A: The Ultimate Power-Density Mass Workout is great for building size and strength (4X is primarily for muscle size). As you said, the Power-Density Mass Workout is a mix of straight power sets, 4X sequences and drop sets. For example, here’s the biceps routine from the full-range Positions-of-Flexion workout in that e-book:
Midrange: Barbell curls, 2 x 9, 7
Midrange: Undergrip pulldowns, 4 x 10
Stretch: Incline curls, 2 x 8-10
Contracted: Concentration curls (double drop) 1 x 10(7)(5)
On the last exercise, concentration curls, you could do a 4X or 3X sequence instead of a double drop. By that point, your biceps will be very fatigued, so any type of short-rest method will be almost total density. That’s probably the only change we’d make…
For those not familiar, 4X is taking a weight with which you can get 15 reps, but you only do 10; rest 30 seconds, then do 10 more and so on until you complete 4 sets. If you get 10 reps on the last set, you add weight to that exercise at your next workout. For 3X you just reduce it by one, so the third set would be to failure—and the weight you use for the 3X sequence would be heavier than for 4X…
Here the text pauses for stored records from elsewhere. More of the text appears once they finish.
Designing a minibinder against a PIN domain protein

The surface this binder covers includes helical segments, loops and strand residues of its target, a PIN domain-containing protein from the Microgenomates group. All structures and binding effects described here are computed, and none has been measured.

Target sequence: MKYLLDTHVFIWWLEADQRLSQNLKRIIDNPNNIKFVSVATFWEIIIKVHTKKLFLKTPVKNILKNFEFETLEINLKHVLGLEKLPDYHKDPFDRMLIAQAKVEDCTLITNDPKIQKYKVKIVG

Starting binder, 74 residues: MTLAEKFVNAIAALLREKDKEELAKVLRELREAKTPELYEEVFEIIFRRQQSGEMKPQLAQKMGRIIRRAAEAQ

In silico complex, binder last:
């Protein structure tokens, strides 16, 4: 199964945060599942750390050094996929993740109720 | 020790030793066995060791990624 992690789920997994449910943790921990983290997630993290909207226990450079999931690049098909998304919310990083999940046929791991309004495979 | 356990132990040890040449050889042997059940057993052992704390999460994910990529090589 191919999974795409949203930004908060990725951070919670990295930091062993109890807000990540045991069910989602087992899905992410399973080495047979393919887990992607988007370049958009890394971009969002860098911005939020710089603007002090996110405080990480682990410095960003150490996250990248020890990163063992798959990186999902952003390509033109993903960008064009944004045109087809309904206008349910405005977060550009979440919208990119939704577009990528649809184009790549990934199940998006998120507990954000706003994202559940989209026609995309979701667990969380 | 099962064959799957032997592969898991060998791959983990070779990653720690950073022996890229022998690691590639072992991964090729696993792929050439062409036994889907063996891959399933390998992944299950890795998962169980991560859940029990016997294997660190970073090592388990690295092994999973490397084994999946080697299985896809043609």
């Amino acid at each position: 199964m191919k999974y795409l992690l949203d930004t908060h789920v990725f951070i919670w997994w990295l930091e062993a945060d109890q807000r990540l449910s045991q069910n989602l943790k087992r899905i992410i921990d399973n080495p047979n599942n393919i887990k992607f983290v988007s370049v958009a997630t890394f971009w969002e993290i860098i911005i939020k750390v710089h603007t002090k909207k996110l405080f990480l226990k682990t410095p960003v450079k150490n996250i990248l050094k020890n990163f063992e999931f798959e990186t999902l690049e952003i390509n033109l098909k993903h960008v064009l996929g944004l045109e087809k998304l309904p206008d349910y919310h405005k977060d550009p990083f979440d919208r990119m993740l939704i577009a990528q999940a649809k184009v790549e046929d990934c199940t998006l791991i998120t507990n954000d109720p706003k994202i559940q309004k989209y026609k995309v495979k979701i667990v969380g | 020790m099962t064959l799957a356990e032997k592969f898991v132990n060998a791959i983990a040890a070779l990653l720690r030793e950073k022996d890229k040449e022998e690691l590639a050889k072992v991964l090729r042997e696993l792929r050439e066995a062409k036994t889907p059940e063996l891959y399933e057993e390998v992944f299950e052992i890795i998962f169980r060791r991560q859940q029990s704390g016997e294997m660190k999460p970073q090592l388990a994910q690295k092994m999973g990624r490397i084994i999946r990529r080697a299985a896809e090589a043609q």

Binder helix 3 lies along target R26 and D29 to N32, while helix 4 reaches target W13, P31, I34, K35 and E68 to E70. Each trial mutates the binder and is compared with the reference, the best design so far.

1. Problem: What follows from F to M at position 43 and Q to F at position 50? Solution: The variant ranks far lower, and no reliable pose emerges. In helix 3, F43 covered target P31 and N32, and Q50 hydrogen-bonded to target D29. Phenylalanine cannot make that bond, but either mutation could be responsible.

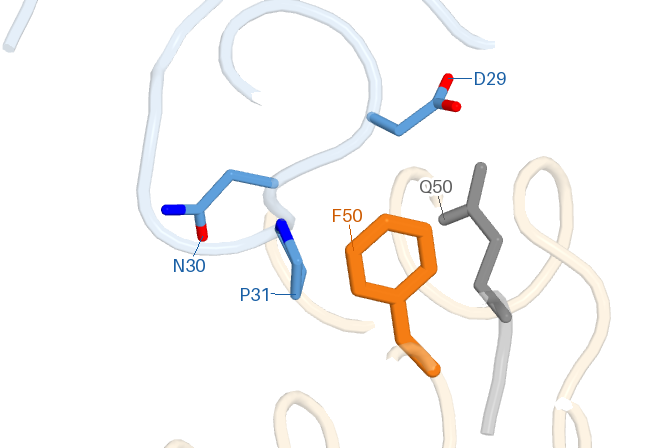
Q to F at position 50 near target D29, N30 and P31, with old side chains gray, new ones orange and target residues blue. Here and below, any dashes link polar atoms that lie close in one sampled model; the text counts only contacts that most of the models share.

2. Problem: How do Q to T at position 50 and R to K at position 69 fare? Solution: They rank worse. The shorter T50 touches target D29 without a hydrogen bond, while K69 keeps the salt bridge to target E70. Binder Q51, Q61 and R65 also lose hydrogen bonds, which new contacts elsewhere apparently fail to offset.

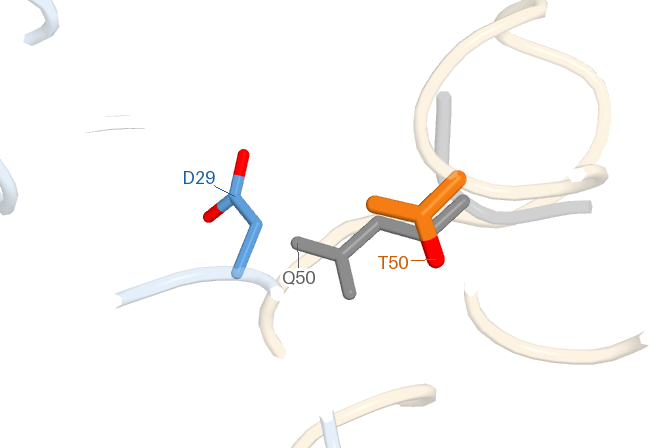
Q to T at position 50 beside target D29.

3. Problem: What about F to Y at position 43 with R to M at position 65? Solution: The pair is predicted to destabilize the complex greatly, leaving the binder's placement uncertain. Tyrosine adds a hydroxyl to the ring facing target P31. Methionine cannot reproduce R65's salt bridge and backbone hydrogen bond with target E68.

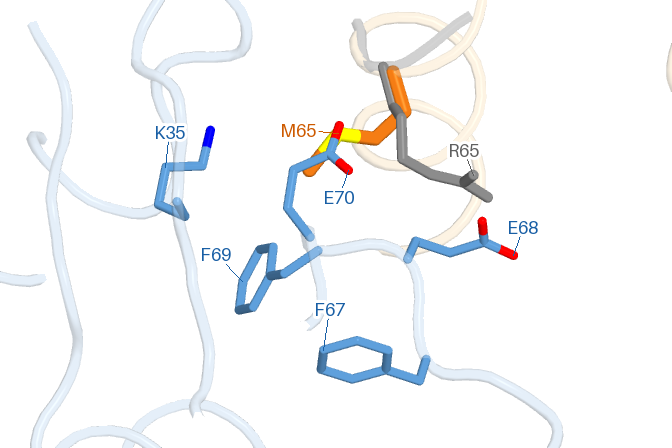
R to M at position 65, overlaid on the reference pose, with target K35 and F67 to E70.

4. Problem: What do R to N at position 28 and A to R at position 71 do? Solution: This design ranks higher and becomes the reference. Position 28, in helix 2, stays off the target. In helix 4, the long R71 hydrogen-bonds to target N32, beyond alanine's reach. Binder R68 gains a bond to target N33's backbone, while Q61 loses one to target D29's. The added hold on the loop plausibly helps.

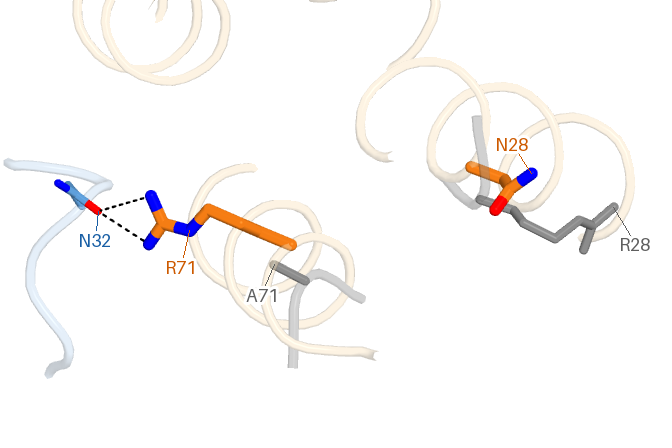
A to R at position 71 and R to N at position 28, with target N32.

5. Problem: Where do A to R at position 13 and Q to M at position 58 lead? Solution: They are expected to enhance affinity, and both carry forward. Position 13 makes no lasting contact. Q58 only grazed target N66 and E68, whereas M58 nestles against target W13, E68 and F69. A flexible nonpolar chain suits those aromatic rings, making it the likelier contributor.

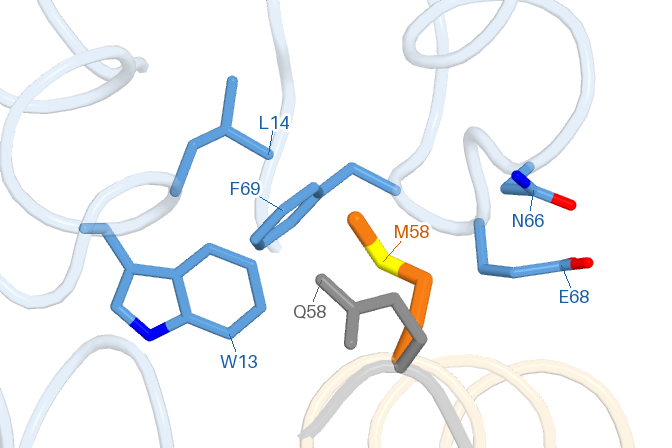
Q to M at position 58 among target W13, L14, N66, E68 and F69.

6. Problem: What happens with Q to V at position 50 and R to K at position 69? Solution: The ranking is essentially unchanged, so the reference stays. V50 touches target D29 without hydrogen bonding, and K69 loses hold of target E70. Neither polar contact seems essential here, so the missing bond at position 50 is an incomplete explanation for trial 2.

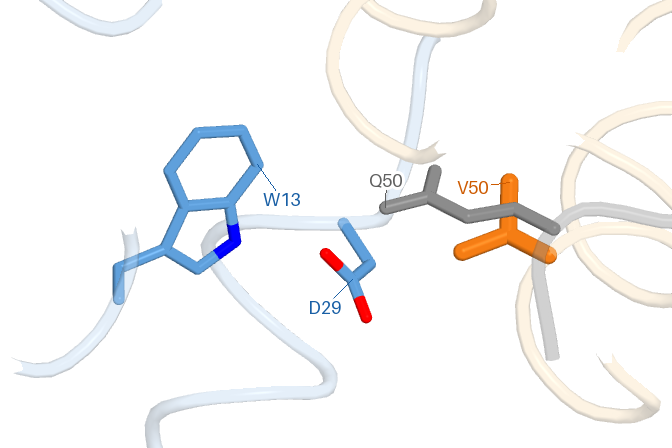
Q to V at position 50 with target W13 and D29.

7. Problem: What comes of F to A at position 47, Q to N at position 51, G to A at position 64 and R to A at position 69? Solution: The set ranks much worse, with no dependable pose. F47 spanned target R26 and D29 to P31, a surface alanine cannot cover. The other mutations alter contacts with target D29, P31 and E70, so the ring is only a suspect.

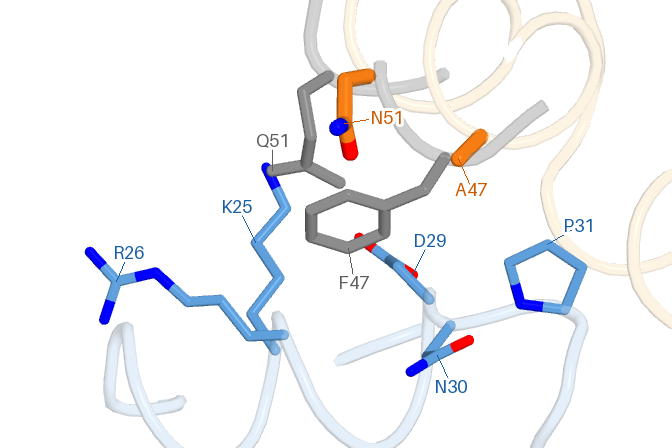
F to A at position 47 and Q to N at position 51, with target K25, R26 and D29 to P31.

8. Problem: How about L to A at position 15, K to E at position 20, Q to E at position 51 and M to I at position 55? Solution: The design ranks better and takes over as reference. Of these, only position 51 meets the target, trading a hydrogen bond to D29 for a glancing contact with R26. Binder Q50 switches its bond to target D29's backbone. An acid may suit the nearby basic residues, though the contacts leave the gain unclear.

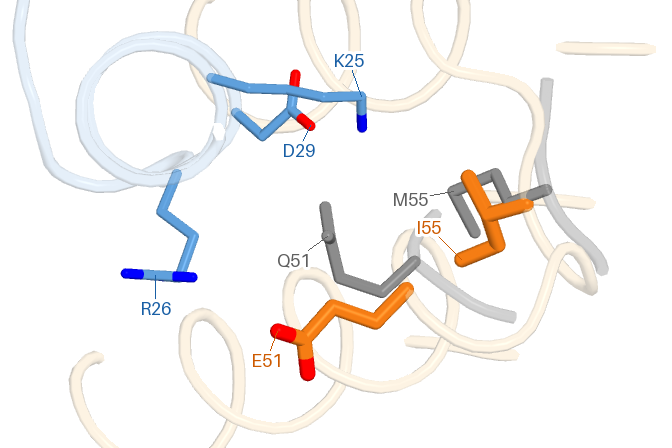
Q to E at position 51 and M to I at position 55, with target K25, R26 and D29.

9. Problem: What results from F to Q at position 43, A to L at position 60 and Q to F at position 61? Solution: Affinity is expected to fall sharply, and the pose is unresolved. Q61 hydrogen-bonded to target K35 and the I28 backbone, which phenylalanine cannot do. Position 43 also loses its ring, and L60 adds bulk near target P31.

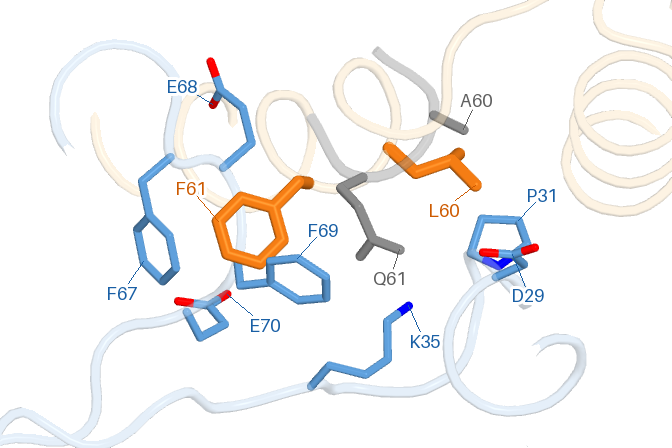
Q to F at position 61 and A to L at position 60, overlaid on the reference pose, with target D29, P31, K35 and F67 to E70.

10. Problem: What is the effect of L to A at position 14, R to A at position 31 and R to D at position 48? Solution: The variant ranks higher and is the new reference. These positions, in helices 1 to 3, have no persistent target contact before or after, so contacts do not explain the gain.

Speaking of 3X, using that instead of 4X in any of the total-4X Mass Workouts in that e-book gives you a slightly more power-oriented approach. With fewer sets—3 as opposed to 4—you will be able to use a heavier weight, and the sequence moves a notch or two toward power. For example, here’s a 3X POF triceps routine that will take you only about 10 minutes:
Midrange: Close-grip bench presses, 3 x 10
Stretch: Overhead extensions, 3 x 10
Contracted: Pushdowns, 3 x 10
Four sets, as in a 4×10 sequence, seems to be the tipping point for most trainees. Fewer sets, as illustrated above, makes it more power; if you add sets to the sequence it becomes more and more density. Remember the Power/Density Continuum chart from The 4X Mass Workout…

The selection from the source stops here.